I recently read the 864-page tome A Naked Singularity by Sergio de la Pava, and it was one of the most engaging novels I’ve read in recent years. I’d have to say the author is nothing short of genius. Told from the view point of an attorney, it’s an intellectual and philosophical read.
In The Guardian, literary critic Stuart Kelly called A Naked Singularity by Sergio de la Pava “ambitious, affecting, intelligent, plangent, comic, kooky and impassioned.”
And, I’ve since learned it won the PEN/Robert W Bingham award in 2013.

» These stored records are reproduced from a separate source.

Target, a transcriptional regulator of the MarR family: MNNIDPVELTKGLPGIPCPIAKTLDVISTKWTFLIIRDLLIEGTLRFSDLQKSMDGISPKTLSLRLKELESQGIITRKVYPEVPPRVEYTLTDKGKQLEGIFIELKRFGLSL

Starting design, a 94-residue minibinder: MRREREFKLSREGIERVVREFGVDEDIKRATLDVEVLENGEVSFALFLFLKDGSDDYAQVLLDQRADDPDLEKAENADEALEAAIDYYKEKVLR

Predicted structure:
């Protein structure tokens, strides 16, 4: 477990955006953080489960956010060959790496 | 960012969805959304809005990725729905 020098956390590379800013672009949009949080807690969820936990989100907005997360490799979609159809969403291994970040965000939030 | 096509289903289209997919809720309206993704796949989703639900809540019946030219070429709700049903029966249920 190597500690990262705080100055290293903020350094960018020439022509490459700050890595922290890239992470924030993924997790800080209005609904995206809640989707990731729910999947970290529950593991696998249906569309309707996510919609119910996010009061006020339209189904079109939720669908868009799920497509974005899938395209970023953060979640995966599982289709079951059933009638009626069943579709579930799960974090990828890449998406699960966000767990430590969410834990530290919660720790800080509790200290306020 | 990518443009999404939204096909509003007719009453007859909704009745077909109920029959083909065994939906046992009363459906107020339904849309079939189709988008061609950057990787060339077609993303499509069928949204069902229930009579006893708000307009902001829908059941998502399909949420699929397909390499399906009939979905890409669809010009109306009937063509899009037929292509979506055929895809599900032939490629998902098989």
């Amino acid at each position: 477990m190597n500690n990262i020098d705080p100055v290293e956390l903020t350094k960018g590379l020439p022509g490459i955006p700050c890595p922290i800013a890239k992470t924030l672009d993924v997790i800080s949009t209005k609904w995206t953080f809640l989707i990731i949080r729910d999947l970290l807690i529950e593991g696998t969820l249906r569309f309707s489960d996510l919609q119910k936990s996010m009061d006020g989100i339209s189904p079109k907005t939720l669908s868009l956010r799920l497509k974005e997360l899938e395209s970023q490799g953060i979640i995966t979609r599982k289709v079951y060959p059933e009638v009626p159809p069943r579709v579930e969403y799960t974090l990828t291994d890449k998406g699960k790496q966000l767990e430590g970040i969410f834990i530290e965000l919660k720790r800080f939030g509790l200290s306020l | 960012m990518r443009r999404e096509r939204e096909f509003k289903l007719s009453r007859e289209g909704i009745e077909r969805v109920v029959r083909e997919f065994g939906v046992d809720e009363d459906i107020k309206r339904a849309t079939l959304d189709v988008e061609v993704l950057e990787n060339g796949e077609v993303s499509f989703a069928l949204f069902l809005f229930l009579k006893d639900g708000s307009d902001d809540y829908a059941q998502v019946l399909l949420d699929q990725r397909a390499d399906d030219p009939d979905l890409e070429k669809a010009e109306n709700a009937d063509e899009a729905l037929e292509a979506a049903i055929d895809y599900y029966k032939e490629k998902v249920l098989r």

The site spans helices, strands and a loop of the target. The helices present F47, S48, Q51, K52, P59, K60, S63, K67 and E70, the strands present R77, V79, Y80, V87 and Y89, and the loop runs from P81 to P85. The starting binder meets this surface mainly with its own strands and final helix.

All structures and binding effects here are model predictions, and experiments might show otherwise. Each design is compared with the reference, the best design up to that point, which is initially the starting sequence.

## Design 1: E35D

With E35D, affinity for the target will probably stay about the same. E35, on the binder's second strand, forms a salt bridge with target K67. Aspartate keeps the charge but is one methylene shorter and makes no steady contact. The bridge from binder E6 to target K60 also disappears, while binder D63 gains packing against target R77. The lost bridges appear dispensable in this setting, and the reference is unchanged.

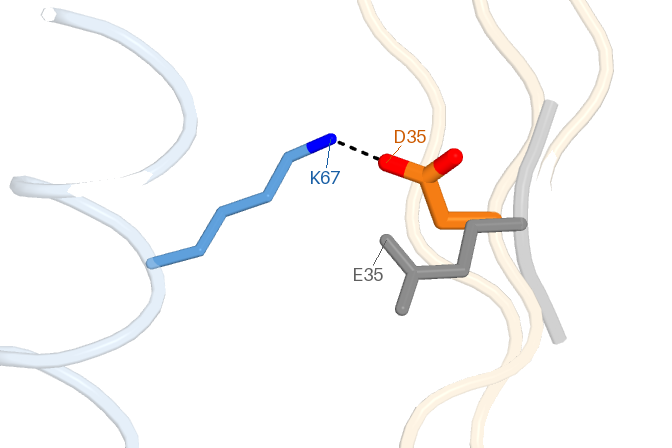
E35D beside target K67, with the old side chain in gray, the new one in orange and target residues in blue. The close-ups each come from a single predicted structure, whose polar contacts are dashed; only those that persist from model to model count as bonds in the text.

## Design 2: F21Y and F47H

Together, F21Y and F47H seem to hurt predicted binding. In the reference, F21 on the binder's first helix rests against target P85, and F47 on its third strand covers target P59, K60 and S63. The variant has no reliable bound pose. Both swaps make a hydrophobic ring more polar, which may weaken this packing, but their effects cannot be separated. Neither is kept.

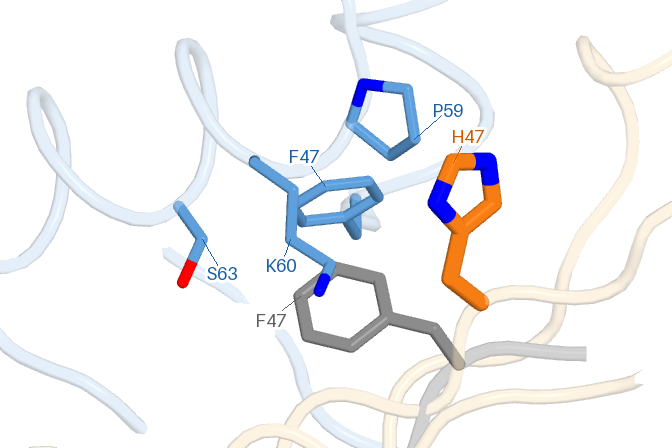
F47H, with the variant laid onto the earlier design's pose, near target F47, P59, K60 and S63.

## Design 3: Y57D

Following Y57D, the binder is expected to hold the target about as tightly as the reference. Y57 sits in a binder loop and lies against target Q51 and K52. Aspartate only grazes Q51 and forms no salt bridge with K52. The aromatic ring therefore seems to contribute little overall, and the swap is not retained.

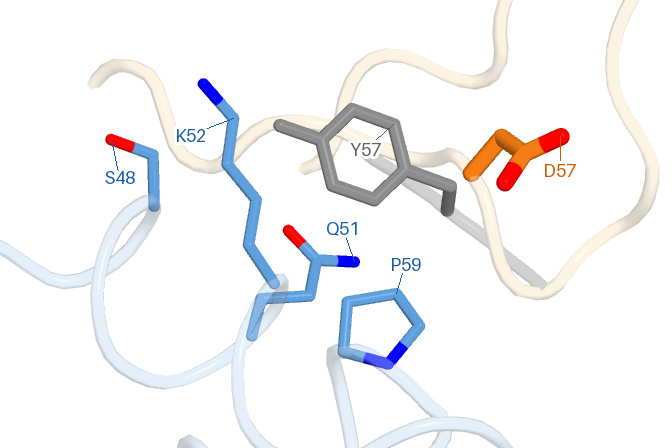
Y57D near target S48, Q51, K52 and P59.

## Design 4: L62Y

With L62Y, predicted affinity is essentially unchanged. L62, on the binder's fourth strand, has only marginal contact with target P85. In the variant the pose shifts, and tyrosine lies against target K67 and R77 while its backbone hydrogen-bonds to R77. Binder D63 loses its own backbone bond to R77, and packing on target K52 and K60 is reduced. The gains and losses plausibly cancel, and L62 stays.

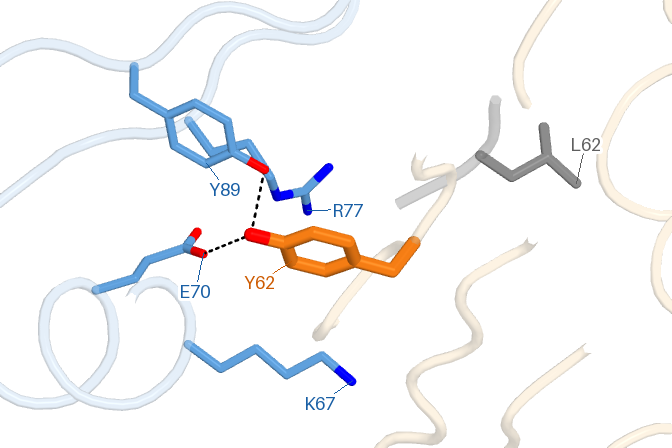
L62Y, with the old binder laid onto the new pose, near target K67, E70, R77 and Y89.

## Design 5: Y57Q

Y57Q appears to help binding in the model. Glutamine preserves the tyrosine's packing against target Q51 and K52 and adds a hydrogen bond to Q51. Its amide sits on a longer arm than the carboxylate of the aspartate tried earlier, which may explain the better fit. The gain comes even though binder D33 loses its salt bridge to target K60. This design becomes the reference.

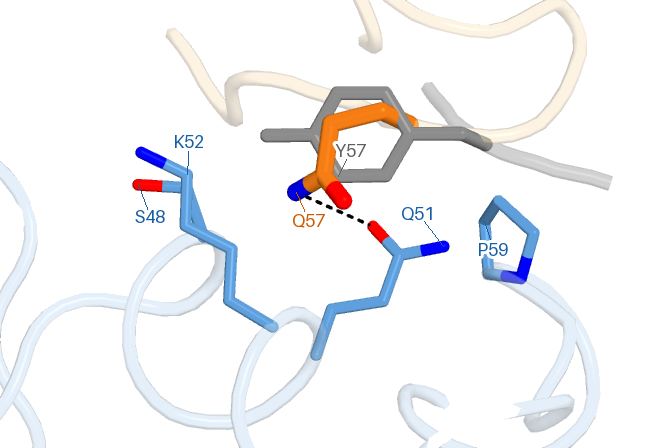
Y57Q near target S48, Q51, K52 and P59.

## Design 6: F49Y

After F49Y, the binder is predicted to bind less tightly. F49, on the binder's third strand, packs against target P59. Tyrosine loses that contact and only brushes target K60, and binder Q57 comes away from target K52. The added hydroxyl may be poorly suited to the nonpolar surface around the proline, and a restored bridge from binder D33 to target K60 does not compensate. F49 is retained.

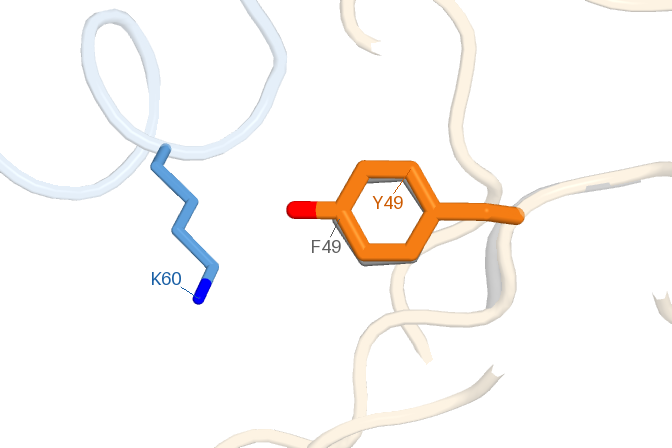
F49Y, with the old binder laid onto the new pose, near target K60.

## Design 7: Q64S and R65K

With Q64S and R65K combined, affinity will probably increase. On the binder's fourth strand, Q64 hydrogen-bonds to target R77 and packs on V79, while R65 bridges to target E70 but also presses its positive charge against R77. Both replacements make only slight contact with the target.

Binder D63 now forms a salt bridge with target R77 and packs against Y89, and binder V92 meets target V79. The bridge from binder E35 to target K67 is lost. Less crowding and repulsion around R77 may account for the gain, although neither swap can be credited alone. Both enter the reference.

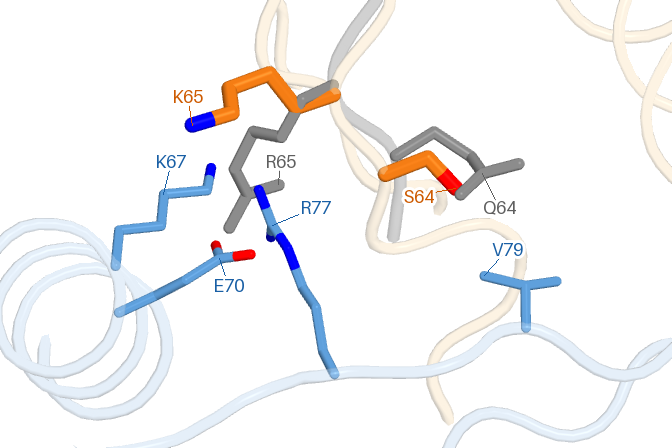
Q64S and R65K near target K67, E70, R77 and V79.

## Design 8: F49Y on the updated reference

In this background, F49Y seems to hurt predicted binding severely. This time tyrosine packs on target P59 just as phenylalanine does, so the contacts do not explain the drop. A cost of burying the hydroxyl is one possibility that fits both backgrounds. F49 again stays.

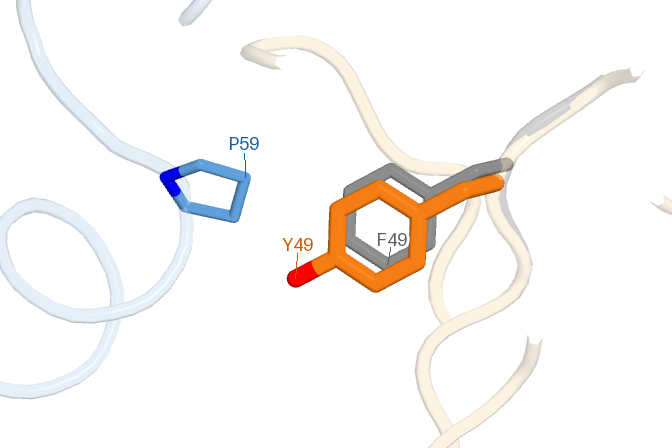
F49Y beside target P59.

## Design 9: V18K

Here’s the synopsis from Compass Bookstore:
“A Naked Singularity tells the story of Casi, a child of Colombian immigrants who lives in Brooklyn and works in Manhattan as a public defender–one who, tellingly has never lost a trial. Never. In the book, we watch what happens when his sense of justice and even his sense of self begin to crack–and how his world then slowly devolves. It’s a huge, ambitious novel clearly in the vein of DeLillo, Foster Wallace, Pynchon, and even Melville, and it’s told in a distinct, frequently hilarious voice, with a striking human empathy at its center. Its panoramic reach takes readers through crime and courts, immigrant families and urban blight, media savagery and media satire, scatology and boxing, and even a breathless heist worthy of any crime novel. If InfiniteJest stuck a pin in the map of mid-90s culture and drew our trajectory from there, A Naked Singularity does the same for the feeling of surfeit, brokenness, and exhaustion that permeates our civic and cultural life today. In the opening sentence of William Gaddis’s A Frolic of His Own, a character sneers, “Justice? You get justice in the next world. In this world, you get the law.” A Naked Singularity reveals the extent of that gap, and lands firmly on the side of those who are forever getting the law.”
From Goodreads:
“Funny, smart and always surprising, A Naked Singularity speaks a language all of its own and reads like nothing else ever written. Casi’s beautiful mind and planetary intelligence make him an inimitable and unforgettable narrator. In De La Pava’s hands, the labyrinthine miseries of the New York Justice System are as layered and diabolical as Dante’s nine circles of Hell. But the Devil doesn’t hog the best lines. There are plenty here to go around.”
I highly recommend A Naked Singularity—especially to those who, like me, are constantly looking for something new and different, with quality writing.